▶ _How to complete this task_
Please repeat, unchanged, the lines at the top of the listing below, ending with the one that has "Predicted complex (target, then".

▶ _The data_
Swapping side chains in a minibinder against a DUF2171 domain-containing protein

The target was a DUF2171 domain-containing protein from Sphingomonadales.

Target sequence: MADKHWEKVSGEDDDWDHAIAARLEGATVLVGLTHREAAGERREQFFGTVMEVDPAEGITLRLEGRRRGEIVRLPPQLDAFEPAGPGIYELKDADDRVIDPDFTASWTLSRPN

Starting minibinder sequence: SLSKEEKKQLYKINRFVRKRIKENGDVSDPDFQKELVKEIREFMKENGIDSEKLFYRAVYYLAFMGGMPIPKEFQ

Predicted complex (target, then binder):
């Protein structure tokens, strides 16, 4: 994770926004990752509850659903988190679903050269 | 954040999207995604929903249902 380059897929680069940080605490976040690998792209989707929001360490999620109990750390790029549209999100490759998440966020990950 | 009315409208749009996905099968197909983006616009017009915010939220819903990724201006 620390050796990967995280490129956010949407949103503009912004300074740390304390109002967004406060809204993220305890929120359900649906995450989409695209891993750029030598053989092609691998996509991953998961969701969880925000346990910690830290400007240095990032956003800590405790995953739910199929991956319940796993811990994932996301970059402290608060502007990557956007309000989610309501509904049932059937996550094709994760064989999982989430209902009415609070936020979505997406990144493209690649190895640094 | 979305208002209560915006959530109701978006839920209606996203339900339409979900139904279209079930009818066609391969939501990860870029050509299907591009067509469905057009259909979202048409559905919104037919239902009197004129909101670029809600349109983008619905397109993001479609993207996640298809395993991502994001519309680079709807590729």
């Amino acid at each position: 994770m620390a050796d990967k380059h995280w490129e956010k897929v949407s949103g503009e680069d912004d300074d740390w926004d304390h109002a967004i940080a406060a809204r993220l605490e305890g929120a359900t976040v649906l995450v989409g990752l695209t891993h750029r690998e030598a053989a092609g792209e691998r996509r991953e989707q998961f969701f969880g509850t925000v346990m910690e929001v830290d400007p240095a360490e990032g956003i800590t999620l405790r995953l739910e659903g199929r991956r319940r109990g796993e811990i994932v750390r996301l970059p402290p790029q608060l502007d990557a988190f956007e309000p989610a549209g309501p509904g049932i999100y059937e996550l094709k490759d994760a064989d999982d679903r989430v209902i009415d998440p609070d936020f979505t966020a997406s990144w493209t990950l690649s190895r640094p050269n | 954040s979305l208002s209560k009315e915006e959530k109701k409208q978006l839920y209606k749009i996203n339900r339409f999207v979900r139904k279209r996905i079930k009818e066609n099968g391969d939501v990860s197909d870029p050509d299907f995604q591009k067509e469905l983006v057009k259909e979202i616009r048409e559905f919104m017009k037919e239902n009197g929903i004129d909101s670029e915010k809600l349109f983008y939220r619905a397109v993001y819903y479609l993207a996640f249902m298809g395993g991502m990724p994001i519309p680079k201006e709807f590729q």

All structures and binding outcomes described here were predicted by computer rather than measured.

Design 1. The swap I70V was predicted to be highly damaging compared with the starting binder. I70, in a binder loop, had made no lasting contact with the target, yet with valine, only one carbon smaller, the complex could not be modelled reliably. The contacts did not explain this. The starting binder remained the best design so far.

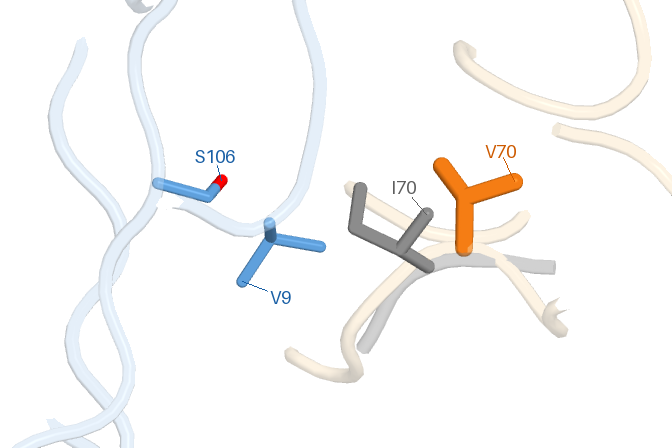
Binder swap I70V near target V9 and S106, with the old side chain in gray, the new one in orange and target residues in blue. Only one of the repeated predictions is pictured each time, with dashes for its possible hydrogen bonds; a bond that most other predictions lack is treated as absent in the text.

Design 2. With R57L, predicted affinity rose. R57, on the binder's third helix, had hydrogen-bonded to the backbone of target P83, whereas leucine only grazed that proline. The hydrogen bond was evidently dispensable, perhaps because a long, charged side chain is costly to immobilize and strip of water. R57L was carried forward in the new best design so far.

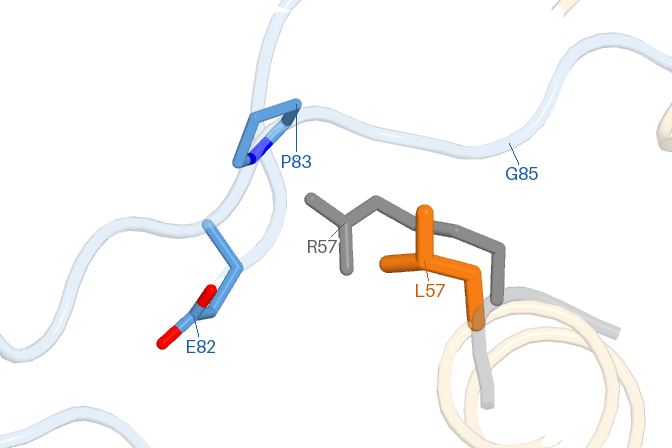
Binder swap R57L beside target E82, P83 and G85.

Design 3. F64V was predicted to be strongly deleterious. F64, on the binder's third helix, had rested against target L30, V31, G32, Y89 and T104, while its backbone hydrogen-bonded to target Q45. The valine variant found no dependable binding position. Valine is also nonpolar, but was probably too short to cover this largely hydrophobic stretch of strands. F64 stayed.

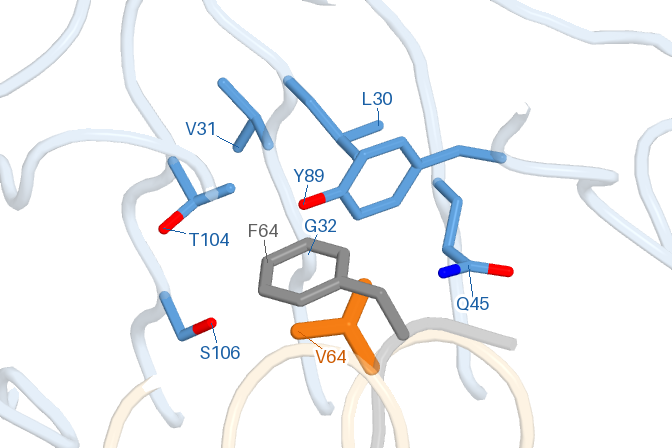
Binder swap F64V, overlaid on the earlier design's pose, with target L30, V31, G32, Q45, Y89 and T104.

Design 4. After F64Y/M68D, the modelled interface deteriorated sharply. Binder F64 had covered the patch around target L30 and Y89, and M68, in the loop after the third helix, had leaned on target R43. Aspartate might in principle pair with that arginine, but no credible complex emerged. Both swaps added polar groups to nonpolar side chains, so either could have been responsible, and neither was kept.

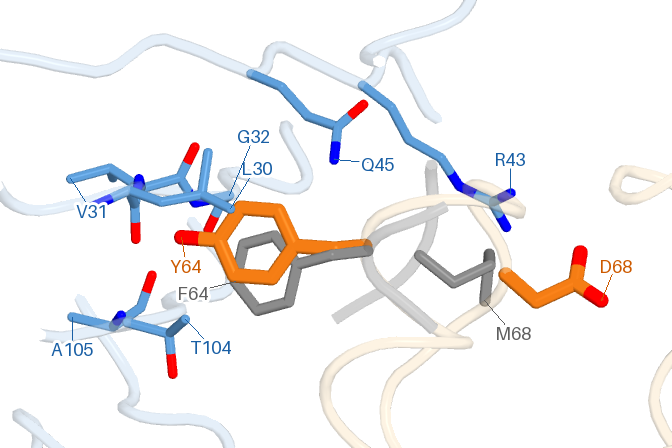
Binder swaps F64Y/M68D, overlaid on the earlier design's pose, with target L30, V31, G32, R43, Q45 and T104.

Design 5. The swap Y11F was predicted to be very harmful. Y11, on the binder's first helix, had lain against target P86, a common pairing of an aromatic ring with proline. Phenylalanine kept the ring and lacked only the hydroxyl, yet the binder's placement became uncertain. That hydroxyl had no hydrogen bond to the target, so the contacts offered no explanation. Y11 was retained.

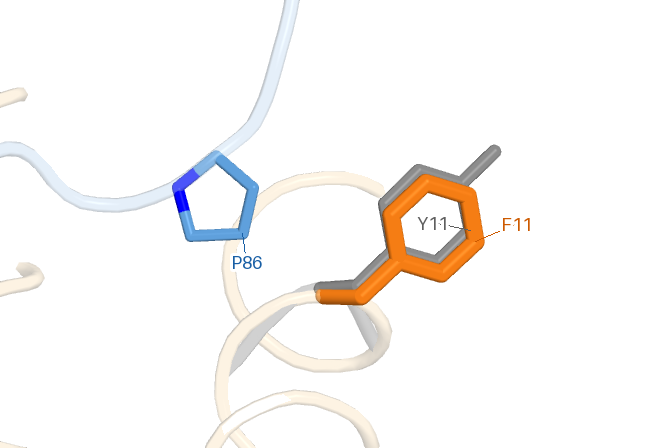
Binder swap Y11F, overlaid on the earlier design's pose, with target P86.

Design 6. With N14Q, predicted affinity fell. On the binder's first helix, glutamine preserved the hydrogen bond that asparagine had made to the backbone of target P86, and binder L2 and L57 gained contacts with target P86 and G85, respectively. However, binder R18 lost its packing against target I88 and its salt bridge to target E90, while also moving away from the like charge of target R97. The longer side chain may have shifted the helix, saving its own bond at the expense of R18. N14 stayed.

▶ _Output of the exercise_
Swapping side chains in a minibinder against a DUF2171 domain-containing protein

The target was a DUF2171 domain-containing protein from Sphingomonadales.

Target sequence: MADKHWEKVSGEDDDWDHAIAARLEGATVLVGLTHREAAGERREQFFGTVMEVDPAEGITLRLEGRRRGEIVRLPPQLDAFEPAGPGIYELKDADDRVIDPDFTASWTLSRPN

Starting minibinder sequence: SLSKEEKKQLYKINRFVRKRIKENGDVSDPDFQKELVKEIREFMKENGIDSEKLFYRAVYYLAFMGGMPIPKEFQ

Predicted complex (target, then binder):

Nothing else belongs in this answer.